What is Small Interfering RNA (siRNA) Technology?
The third approach involves small interfering RNA (siRNA) technology, which is currently emerging as a potentially useful method to develop highly specific double stranded RNA-based gene silencing therapeutic. The aim is to develop efficient and effective siRNA delivery systems for tumors in the central nervous system (Project Co-ordinators: A/P Wang Shu and A/P Sheu Fwu-Shan).
The Role of Cellular and Molecular Biomechanics in Cancer Diagnosis
Cellular and molecular biomechanics of cancer cells can be a fascinating area, which characterizes the rheological properties of mutant cancer cells and relates the measurable mechanical properties to their molecular basis. Changes in the rheological properties may provide useful information for cancer diagnosis and physical evidence to understand therapeutic mechanisms of various anti-cancer agents. Recent advances in experimental biomechanics have enabled direct and real-time mechanical probing and manipulation of single cells and molecules. Such methods are now capable of imposing and sensing forces and displacements with nano and picoscale resolutions.
Experimental Methods and Tools that Will Be Used in this Research Project
Our experimental techniques to probe single cells include micropipette aspiration, optical/laser traps and atomic force microscopy. Focus will be made on the original biochemical conditions of the cancerous cells, as well as drug treatment for which the mechanical properties of these cells can either increase or decrease, as compared to the healthy cell. Such changes in mechanical response with the underlying changes in molecular architecture as a consequence of disease development, and how that changes cell shape and mobility, can also be observed.
Research Aims of the Nano Biomechanics Laboratory at the National University of Singapore
Our Nano Biomechanics Laboratory has been well established in the area of nanomechanics of biological cells and molecules.
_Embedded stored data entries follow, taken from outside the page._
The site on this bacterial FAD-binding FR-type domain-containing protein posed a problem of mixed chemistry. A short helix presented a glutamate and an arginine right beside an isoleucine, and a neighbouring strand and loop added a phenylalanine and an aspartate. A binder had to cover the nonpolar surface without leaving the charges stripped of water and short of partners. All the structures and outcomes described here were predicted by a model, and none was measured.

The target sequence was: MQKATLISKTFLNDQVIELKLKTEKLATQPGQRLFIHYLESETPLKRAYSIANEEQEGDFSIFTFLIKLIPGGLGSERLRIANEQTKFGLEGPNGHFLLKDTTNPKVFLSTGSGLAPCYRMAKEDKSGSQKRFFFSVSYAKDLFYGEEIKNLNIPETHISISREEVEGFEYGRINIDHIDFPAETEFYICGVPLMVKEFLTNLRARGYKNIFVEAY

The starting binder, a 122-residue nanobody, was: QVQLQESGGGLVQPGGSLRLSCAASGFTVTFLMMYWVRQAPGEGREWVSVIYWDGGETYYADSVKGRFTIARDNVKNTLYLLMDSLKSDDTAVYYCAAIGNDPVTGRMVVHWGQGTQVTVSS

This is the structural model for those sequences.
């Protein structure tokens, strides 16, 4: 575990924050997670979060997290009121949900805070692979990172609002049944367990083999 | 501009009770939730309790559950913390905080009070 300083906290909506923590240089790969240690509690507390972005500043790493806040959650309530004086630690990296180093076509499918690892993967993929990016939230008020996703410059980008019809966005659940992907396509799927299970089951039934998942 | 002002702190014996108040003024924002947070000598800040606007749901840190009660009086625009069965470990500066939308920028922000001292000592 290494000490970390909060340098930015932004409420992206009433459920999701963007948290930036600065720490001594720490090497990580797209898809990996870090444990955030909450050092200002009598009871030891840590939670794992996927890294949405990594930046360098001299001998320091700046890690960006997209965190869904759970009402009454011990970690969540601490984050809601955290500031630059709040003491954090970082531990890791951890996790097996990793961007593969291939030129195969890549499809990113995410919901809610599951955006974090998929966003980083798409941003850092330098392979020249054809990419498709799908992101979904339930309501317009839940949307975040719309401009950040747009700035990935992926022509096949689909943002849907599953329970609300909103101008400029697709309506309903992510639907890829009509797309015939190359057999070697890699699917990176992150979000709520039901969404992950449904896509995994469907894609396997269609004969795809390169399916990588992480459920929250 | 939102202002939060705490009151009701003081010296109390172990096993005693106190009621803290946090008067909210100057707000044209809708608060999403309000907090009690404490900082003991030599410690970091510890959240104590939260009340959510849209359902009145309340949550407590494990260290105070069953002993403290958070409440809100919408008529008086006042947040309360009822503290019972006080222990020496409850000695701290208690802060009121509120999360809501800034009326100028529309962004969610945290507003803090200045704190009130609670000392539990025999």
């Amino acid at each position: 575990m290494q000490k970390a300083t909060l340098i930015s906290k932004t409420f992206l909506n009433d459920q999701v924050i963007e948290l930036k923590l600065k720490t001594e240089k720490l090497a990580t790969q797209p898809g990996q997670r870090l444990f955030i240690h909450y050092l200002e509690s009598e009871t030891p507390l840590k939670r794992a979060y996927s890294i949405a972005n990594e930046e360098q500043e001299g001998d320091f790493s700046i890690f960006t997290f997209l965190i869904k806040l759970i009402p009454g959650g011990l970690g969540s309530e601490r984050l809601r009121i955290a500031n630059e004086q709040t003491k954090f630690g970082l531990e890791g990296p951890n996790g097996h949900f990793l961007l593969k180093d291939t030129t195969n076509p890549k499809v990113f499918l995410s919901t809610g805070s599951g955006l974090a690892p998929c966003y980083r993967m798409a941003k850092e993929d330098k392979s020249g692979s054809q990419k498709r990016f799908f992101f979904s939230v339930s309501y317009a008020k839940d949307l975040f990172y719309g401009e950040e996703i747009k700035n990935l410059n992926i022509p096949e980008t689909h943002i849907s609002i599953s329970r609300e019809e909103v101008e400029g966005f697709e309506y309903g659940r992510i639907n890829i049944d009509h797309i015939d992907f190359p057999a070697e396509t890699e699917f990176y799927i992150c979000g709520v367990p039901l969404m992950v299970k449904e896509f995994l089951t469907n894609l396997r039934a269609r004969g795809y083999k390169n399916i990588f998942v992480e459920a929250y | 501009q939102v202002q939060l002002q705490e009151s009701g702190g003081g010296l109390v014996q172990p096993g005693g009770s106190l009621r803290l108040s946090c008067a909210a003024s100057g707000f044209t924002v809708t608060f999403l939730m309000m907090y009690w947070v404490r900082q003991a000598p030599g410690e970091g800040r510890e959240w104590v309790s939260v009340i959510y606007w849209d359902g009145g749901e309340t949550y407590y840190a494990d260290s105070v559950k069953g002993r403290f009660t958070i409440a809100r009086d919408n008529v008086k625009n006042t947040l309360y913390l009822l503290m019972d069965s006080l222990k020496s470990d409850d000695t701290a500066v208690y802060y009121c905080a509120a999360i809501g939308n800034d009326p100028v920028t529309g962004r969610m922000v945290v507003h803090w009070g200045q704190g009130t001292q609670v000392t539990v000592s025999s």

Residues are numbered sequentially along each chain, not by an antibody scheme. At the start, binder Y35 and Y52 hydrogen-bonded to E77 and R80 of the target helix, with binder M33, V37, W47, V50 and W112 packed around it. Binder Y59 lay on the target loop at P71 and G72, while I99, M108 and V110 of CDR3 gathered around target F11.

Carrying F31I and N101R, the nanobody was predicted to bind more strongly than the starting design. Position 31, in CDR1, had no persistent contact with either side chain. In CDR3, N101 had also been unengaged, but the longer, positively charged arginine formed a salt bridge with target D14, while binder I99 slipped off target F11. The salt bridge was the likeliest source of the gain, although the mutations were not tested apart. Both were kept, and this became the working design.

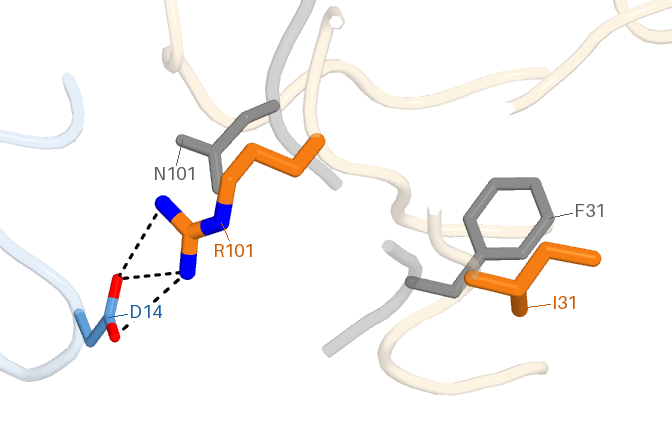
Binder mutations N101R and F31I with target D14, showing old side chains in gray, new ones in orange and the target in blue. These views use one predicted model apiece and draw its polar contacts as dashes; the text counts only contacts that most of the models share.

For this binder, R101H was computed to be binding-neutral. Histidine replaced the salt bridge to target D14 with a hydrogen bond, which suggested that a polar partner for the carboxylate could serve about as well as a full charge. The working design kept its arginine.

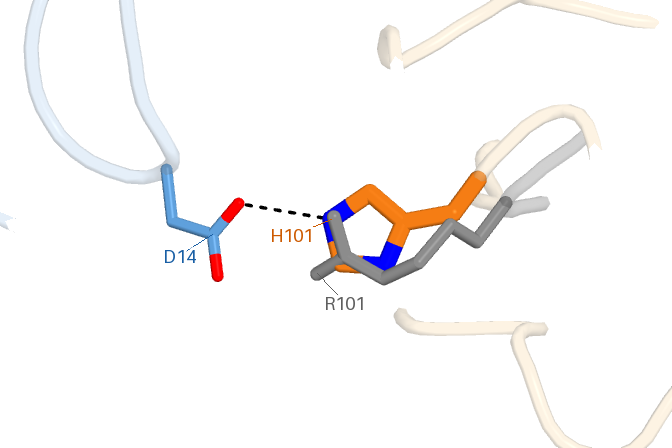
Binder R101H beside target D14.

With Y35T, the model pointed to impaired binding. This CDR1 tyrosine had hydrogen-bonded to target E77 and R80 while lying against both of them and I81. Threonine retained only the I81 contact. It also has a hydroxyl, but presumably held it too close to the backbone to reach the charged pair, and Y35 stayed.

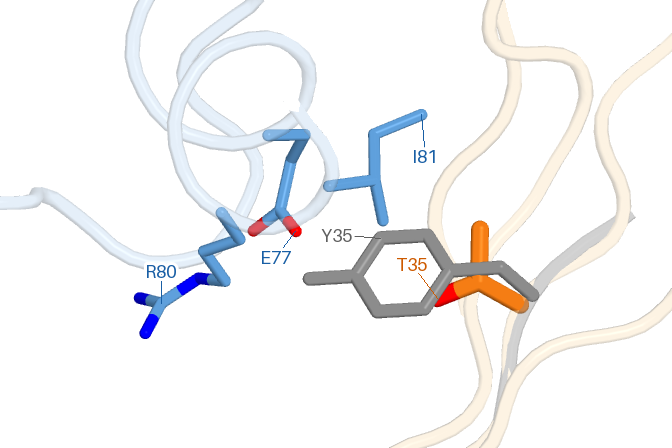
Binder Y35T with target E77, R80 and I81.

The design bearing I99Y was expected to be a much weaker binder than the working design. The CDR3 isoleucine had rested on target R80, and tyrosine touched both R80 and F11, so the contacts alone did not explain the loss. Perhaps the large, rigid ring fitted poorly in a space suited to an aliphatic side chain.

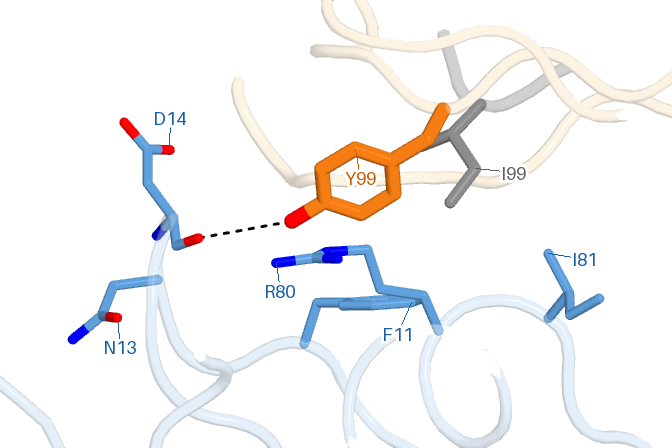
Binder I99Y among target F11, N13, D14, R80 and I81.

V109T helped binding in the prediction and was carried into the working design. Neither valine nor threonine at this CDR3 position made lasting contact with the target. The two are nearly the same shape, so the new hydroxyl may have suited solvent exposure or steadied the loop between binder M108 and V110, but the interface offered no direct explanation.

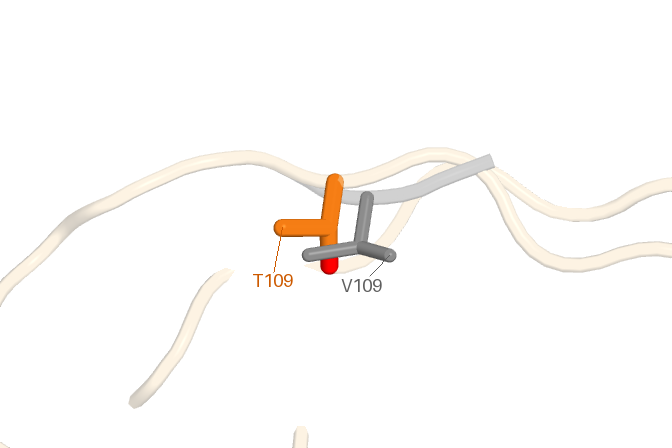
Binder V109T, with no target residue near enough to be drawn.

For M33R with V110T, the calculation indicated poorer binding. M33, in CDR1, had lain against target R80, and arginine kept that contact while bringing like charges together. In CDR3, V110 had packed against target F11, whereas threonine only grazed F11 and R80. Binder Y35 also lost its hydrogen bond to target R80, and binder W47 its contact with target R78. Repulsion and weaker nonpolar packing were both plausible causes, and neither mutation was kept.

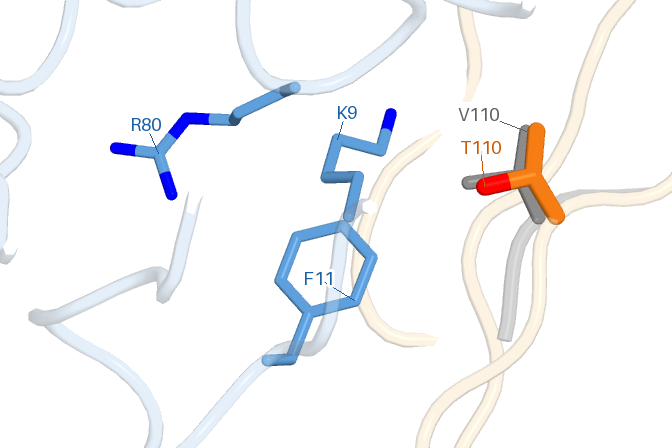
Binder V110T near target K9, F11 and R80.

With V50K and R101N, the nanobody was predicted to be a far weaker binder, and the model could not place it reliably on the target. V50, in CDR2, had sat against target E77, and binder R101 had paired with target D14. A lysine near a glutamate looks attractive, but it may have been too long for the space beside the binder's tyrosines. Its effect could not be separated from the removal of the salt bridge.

It will focus its effort on investigating biomechanical responses to the progression of the disease state of cancer cells as well as the effects arising from treatment using anti-cancer agents/molecular drugs. (Project Co-ordinators: A/P Lim Chwee Teck and Dr Han Min-Yong)
Research Grants Allocated and Partnership Working with Pharmaceutical Companies and Academic Institutions
We have successfully obtained a few research grants from the Singapore Cancer Syndicate (SCS) and BMRC, A*STAR. We shall file more grant applications based on this synergistic program. We shall also contact pharmaceutical companies for industrial investment on this synergistic program. International collaboration with top universities and in the world will be widened and strengthened.